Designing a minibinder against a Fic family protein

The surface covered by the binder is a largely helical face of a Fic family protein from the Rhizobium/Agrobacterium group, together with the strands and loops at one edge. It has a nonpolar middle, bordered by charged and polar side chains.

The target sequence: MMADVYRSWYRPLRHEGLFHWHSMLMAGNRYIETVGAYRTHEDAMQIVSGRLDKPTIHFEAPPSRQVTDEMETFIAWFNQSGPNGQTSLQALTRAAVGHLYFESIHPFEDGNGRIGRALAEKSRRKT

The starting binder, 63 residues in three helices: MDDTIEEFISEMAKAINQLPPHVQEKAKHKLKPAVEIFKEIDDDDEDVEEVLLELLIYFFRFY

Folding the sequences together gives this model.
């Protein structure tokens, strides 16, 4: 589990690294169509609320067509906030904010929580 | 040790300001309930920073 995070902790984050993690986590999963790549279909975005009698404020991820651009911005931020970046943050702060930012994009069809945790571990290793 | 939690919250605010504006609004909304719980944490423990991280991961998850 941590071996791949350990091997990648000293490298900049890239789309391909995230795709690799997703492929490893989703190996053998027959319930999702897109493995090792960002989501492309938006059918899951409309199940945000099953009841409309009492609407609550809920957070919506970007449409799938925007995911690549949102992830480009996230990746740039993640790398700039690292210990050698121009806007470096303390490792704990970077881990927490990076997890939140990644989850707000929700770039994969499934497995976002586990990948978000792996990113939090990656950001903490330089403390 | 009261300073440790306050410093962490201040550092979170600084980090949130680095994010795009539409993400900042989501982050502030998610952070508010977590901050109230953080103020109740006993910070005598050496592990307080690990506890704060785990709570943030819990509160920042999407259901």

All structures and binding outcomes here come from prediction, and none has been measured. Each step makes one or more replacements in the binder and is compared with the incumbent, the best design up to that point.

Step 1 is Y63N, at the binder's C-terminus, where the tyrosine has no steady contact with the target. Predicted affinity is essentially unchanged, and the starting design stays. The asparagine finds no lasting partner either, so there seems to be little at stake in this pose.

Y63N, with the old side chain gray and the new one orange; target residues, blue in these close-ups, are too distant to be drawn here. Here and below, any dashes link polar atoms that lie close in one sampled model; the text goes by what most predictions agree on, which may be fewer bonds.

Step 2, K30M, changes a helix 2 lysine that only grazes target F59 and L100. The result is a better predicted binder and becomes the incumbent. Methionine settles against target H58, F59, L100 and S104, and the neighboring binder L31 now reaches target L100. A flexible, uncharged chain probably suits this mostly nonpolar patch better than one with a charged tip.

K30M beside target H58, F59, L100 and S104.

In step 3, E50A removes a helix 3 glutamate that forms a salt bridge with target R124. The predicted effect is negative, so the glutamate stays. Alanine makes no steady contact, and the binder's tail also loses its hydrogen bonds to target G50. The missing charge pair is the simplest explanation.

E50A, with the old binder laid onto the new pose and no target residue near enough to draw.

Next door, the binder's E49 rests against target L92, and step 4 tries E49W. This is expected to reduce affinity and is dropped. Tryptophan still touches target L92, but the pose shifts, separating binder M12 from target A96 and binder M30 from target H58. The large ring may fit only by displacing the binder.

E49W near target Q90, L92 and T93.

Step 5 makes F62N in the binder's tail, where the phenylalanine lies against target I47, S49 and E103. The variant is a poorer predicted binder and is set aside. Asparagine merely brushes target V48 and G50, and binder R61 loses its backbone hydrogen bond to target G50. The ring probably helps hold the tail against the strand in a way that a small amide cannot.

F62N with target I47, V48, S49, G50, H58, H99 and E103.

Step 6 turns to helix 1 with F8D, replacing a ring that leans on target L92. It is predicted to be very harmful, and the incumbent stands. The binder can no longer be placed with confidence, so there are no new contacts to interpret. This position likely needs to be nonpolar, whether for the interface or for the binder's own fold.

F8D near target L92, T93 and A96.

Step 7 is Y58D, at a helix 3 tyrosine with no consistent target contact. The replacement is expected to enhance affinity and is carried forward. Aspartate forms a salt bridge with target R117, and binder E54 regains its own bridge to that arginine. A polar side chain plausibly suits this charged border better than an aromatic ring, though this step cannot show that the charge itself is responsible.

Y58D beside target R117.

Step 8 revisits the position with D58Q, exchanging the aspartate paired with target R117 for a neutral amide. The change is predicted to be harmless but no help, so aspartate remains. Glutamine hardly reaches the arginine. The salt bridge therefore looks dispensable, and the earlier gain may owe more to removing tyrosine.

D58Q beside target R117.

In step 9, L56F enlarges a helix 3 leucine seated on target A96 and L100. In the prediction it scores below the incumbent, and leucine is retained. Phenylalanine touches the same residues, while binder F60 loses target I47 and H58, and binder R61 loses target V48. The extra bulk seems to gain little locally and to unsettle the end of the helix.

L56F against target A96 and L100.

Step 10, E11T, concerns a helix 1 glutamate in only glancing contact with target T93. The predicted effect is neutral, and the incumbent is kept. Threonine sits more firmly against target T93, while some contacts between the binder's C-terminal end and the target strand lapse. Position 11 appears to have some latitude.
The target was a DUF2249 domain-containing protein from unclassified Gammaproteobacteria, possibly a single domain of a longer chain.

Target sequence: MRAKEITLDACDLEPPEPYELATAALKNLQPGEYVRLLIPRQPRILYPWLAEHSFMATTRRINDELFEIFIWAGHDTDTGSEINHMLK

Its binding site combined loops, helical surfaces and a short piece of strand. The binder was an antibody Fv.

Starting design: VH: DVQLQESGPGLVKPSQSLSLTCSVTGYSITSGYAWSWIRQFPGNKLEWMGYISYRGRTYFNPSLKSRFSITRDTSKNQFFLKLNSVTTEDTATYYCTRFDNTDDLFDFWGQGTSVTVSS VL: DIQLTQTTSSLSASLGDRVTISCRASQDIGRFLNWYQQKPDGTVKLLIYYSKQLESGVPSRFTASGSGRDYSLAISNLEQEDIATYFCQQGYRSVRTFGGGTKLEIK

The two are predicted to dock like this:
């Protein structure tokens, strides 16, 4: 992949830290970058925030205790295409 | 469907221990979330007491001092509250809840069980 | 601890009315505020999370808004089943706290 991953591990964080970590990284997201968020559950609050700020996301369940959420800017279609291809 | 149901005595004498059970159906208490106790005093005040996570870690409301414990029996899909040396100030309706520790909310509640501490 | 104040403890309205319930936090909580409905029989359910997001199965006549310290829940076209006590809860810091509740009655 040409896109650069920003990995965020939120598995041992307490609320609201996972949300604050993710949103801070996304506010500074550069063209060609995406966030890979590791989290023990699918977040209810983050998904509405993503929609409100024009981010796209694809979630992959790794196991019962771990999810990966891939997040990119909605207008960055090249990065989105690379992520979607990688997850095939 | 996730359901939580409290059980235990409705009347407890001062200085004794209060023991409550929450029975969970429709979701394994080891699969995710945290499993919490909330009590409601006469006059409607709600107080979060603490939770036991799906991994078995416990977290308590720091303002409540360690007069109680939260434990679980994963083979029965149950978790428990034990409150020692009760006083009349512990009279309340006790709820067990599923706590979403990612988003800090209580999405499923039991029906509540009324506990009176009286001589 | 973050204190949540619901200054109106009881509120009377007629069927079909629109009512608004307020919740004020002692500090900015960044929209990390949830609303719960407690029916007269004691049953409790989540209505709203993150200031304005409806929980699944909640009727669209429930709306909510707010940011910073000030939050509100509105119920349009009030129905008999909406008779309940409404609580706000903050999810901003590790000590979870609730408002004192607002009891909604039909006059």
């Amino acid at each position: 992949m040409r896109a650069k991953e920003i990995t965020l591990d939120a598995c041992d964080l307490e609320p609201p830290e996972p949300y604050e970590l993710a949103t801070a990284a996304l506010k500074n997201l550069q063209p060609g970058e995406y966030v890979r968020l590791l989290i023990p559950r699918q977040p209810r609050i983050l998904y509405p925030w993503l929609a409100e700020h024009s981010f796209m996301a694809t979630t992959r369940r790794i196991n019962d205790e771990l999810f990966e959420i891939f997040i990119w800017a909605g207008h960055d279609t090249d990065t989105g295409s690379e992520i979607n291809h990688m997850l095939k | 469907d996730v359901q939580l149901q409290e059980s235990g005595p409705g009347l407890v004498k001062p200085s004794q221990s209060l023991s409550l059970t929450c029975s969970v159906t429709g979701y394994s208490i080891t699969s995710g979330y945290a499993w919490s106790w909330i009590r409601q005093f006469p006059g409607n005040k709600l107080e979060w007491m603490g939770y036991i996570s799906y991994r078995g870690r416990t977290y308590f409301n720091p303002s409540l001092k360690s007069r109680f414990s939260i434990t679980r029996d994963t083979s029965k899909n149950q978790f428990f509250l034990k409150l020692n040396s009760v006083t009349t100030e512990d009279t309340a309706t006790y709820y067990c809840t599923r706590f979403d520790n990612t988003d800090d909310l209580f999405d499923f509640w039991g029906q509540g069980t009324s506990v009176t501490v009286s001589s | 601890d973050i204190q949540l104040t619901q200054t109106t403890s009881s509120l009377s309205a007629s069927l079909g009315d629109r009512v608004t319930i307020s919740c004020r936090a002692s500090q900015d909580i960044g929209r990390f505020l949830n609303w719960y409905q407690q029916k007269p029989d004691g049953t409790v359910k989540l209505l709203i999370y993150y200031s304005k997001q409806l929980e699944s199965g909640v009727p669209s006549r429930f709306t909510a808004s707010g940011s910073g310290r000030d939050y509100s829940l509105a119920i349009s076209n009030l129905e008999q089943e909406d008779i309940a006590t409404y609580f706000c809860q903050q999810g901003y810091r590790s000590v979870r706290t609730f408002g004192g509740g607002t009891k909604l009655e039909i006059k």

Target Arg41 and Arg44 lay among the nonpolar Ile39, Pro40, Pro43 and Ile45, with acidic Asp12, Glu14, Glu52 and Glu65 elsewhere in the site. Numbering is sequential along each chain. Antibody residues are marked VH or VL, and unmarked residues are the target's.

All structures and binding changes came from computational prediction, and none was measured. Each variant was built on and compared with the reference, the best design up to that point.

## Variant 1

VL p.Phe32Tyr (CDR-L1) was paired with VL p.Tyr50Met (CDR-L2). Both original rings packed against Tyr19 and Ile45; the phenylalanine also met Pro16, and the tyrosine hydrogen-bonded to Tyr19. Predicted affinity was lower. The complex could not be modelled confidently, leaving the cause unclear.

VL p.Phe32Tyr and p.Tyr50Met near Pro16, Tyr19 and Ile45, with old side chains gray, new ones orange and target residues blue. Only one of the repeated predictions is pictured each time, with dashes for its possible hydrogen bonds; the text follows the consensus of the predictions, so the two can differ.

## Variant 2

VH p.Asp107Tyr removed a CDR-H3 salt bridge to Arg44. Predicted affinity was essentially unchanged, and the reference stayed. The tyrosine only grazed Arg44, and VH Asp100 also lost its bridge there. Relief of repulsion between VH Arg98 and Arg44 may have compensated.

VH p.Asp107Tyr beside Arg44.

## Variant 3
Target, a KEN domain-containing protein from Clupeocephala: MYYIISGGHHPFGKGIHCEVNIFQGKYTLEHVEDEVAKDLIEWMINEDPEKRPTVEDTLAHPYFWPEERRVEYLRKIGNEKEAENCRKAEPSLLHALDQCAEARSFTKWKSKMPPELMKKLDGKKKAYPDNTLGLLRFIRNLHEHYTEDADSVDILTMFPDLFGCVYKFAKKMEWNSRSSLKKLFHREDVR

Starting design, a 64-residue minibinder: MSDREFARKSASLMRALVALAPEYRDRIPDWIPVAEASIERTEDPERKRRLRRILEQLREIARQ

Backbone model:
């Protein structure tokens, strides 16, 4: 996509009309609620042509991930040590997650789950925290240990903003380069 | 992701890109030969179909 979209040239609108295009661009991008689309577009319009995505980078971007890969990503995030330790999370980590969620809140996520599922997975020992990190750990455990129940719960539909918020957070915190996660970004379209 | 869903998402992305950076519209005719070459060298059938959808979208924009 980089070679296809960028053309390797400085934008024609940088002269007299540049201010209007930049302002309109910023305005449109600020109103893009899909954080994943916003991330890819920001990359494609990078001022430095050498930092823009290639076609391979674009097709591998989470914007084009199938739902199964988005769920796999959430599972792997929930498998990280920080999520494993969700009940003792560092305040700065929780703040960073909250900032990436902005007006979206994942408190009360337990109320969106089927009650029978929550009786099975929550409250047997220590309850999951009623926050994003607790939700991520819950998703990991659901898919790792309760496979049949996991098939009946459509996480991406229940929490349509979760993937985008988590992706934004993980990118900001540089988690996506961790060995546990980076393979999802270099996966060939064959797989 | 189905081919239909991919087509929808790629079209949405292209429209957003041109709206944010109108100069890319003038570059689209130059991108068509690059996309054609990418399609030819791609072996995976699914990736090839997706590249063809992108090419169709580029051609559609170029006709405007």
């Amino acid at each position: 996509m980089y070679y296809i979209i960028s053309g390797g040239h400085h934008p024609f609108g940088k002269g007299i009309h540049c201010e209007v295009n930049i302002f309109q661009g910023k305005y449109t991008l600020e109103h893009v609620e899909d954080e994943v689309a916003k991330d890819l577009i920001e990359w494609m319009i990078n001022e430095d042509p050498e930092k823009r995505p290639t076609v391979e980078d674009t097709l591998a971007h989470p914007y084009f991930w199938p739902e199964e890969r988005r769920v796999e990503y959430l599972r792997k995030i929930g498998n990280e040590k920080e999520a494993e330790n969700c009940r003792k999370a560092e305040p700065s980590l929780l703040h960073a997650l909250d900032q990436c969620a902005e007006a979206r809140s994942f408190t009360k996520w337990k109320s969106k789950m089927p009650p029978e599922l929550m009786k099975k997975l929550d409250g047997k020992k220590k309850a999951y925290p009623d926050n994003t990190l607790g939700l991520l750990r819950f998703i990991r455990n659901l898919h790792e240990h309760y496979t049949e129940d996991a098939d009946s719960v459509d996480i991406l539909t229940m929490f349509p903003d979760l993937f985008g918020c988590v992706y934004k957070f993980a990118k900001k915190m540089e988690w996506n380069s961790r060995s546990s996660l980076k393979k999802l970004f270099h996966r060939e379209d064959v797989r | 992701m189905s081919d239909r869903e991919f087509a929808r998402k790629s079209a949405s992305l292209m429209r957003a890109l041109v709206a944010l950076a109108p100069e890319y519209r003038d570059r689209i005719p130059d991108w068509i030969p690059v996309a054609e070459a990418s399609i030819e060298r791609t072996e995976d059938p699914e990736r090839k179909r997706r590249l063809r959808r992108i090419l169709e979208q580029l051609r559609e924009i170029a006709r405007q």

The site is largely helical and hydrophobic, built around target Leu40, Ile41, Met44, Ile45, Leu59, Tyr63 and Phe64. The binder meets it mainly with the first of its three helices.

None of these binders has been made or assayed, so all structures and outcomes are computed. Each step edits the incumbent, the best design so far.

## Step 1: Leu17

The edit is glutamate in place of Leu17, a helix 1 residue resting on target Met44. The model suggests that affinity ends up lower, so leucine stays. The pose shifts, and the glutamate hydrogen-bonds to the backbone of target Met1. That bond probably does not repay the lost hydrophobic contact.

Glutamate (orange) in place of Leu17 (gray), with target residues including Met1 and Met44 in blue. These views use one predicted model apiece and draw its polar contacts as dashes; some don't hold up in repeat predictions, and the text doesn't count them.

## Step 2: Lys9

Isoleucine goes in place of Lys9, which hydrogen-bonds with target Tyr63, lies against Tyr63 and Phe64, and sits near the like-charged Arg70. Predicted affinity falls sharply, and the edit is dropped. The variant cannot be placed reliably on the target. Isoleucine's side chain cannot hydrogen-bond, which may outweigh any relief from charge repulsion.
::::::
• _Task to complete_: Please return the lines above that run from the line containing "K30M beside target H58, F59, L100 and S104." to the line containing "E49W near target Q90, L92 and T93.", inclusive, exactly and with no other lines.

• _Response to the task_:
K30M beside target H58, F59, L100 and S104.

In step 3, E50A removes a helix 3 glutamate that forms a salt bridge with target R124. The predicted effect is negative, so the glutamate stays. Alanine makes no steady contact, and the binder's tail also loses its hydrogen bonds to target G50. The missing charge pair is the simplest explanation.

E50A, with the old binder laid onto the new pose and no target residue near enough to draw.

Next door, the binder's E49 rests against target L92, and step 4 tries E49W. This is expected to reduce affinity and is dropped. Tryptophan still touches target L92, but the pose shifts, separating binder M12 from target A96 and binder M30 from target H58. The large ring may fit only by displacing the binder.

E49W near target Q90, L92 and T93.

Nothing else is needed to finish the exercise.